陳烈警覺地抬頭:「幹嘛?想趁我睡著偷襲?」
「你的脊椎側彎還沒好全,長期睡硬板床會加重症狀。」我站起身,拍了拍床單的另一側,「上來。左邊歸你,右邊歸我。中間我會放一個枕頭當界線,越界者,明天早餐取消。」
陳烈愣了一下,眼裡的防備沒那麼重了,但嘴還是硬的:「誰稀罕你的床?剛才不是說有驅蚊水嗎?」
「那是騙你的,成分是水加食用薄荷香精。」我誠實地回答,「而且,今晚降溫,地板太涼,你明天要是感冒發燒,爸媽問起來,我只能說是因為你體質太差。

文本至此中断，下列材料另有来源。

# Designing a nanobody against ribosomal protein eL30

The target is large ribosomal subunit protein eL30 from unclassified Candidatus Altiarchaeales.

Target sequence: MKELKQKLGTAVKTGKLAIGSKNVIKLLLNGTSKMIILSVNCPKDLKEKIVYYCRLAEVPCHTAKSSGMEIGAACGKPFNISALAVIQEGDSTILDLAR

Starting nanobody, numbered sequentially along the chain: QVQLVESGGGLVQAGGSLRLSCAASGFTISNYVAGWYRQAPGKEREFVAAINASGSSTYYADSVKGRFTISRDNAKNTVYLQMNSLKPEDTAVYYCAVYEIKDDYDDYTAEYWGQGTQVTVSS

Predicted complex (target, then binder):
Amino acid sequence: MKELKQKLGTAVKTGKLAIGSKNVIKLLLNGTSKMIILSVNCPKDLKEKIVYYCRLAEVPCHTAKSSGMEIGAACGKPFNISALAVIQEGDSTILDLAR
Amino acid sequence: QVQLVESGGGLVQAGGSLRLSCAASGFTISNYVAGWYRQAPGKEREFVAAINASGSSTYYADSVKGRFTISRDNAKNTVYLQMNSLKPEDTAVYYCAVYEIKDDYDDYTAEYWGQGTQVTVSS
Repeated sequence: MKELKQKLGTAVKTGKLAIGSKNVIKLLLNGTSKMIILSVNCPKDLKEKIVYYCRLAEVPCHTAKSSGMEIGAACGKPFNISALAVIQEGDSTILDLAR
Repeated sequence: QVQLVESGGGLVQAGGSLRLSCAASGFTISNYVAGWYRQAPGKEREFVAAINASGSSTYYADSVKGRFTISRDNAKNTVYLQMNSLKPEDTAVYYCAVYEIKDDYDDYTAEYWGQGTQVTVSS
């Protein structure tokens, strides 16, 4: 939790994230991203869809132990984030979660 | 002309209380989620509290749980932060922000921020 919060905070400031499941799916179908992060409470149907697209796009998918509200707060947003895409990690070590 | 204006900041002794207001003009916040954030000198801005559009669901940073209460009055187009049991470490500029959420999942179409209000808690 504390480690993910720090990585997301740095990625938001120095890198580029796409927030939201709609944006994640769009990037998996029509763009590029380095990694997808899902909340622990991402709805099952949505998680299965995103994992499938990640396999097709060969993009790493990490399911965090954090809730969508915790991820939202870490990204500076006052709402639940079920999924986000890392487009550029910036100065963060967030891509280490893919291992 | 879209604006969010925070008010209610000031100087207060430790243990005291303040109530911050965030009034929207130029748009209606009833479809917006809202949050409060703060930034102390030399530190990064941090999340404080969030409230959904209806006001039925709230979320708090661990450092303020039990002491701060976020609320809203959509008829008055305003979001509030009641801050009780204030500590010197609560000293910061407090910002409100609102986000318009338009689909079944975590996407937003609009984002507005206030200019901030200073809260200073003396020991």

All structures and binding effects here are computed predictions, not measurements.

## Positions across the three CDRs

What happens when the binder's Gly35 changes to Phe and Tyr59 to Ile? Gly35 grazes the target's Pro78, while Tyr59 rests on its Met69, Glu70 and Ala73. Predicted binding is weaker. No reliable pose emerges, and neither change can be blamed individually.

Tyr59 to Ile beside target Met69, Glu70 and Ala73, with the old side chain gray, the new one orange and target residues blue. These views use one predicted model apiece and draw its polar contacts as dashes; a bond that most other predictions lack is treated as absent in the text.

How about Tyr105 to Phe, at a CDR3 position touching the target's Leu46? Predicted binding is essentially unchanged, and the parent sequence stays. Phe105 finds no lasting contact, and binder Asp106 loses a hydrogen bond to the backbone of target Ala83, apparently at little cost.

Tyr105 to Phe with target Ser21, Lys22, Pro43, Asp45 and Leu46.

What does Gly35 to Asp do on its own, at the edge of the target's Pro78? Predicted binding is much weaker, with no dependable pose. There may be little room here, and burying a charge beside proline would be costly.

」
陳烈愣了兩秒,突然爆發出一陣怪笑:「哈!原來你也會說謊?學霸也會耍詐?有意思,真有意思!」
他二話不說,像條泥鰍一樣竄上了床,佔據了大半邊江山,還故意把腿伸到我的區域邊緣試探:「喂,界線在哪?我看不見啊。」
我冷靜地將那個枕頭豎立在兩人中間,然後從床頭櫃拿出一瓶溫熱的牛奶遞給他:「喝了。睡前補鈣,有助於骨骼生長,也能讓你少做噩夢。」
陳烈接過牛奶,手頓在半空,眼神複雜地看著我。他大概預想了無數種我會報復他的方式,唯獨沒想過這一杯溫熱的牛奶。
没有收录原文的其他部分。